So it is theoretically possible to make pepertual motion machine by exploiting Hubble's law?

I know that the effect is too small to measure it but what is theoretical prediction about how does expansion by Hubble's law affect hydrogen atom? If it emits electromagnetic radiation what frequency this radiation has?

 

[Drakkith]

So it is theoretically possible to make pepertual motion machine by exploiting Hubble's law?

Not that I know of. I believe the distance scales would be so large your would run into the problem that different parts of your machine are receding from each other at absurd velocities. Perhaps FTL velocities.

I know that the effect is too small to measure it but what is theoretical prediction about how does expansion by Hubble's law affect hydrogen atom? If it emits electromagnetic radiation what frequency this radiation has?

It doesn't affect a hydrogen atom. Atoms are bound together by strong electromagnetic and nuclear forces and are not subject to expansion's effects. Expansion only affects objects when the forces binding them together are very, very weak, which is why it still takes tens or hundreds of millions of light-years of separation for even gravity (the weakest force) to become too weak to hold objects together.

The emitted radiation, when viewed from a great distance, would be redshifted due to expansion, but that is not an effect on the atom itself, but a result of the light moving through expanding space.

 

[PeterDonis]

So it is theoretically possible to make pepertual motion machine by exploiting Hubble's law?

No. A perpetual motion machine would require violating local energy conservation.

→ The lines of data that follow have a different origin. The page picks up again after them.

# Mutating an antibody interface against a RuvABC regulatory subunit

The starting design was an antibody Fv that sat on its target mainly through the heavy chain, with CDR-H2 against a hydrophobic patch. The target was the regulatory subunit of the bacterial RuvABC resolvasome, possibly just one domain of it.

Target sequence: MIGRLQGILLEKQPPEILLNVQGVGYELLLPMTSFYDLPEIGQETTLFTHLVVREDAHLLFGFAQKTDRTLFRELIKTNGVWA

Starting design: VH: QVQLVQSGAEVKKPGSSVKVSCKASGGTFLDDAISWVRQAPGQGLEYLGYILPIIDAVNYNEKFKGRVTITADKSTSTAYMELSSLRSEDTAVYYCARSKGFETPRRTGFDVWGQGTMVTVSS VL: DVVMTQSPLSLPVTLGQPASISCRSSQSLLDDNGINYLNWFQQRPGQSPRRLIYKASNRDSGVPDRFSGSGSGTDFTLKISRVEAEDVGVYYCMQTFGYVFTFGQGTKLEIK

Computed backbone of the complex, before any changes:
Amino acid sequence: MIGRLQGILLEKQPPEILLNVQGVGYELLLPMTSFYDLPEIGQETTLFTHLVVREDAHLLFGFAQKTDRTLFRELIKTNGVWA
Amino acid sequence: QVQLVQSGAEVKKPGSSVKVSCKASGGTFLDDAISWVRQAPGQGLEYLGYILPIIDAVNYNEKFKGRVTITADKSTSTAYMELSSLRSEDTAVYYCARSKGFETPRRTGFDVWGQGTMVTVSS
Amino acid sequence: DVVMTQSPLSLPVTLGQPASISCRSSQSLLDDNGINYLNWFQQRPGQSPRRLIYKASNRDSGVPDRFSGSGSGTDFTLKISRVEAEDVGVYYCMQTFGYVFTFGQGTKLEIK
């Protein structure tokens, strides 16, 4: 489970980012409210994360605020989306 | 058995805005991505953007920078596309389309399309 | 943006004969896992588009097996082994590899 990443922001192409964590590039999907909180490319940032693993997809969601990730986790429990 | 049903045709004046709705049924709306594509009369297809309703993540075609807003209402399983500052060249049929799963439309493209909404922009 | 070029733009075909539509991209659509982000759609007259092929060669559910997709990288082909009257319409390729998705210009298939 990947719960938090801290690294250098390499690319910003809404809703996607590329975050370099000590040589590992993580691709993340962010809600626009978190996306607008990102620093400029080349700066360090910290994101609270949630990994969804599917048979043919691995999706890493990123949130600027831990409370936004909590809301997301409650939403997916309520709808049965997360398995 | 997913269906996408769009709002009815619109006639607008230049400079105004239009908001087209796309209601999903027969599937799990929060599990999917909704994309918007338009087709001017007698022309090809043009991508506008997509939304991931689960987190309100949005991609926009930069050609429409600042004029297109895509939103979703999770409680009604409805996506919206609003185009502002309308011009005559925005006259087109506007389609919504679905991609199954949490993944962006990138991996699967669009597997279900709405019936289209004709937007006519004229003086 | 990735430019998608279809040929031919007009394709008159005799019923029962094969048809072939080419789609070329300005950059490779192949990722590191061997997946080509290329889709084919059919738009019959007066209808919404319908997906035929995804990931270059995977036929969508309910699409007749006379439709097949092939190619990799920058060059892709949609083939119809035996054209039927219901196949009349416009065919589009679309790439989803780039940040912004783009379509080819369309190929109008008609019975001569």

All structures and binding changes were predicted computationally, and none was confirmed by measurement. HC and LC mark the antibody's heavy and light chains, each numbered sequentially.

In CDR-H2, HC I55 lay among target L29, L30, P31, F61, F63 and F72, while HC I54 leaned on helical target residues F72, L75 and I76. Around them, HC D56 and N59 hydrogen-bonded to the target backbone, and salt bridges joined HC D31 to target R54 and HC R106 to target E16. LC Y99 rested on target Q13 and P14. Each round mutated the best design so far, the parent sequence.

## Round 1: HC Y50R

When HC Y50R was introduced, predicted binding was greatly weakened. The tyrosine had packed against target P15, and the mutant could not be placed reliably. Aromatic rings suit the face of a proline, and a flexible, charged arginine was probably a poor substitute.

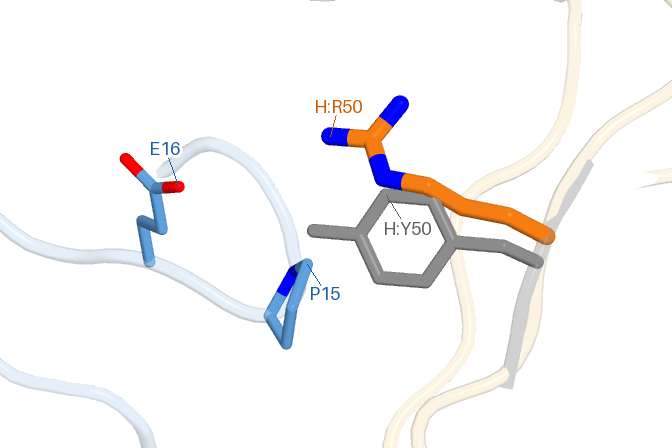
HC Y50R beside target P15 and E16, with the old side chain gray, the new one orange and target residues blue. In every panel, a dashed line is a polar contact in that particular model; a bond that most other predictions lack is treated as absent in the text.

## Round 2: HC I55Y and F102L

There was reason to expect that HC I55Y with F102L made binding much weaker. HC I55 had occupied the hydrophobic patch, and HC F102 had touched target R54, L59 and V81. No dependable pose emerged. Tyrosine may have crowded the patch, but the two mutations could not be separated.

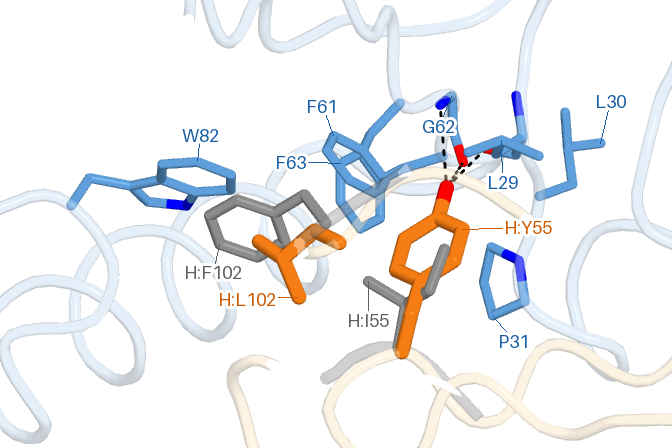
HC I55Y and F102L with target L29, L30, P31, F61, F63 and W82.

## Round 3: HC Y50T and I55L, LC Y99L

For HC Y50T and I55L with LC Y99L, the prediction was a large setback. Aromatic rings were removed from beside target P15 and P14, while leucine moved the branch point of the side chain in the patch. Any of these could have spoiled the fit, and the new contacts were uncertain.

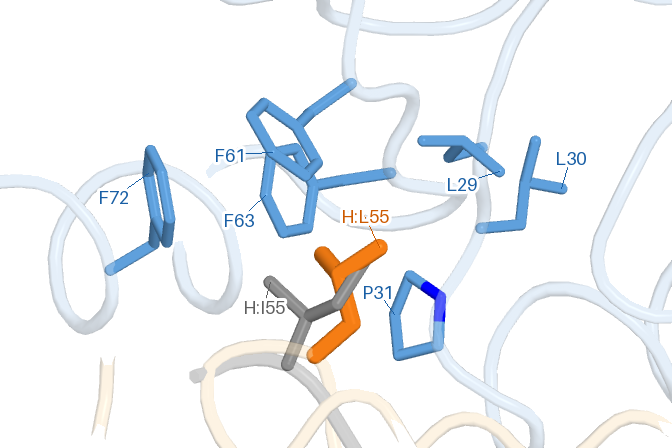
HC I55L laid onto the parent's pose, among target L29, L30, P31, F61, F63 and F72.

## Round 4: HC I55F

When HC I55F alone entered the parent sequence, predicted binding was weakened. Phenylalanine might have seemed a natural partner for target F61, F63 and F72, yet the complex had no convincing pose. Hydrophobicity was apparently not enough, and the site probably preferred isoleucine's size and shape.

In any case, "lack of global energy conservation" in GR is really not a good choice of terminology; a better way to describe it would be that "energy" is not a well-defined global concept in GR (except in a very special class of spacetimes, stationary spacetimes, which does not include FRW spacetimes, the ones in which Hubble's law appears).

 

[olgerm]

Expansion only affects objects when the forces binding them together are very, very weak, which is why it still takes tens or hundreds of millions of light-years of separation for even gravity (the weakest force) to become too weak to hold objects together.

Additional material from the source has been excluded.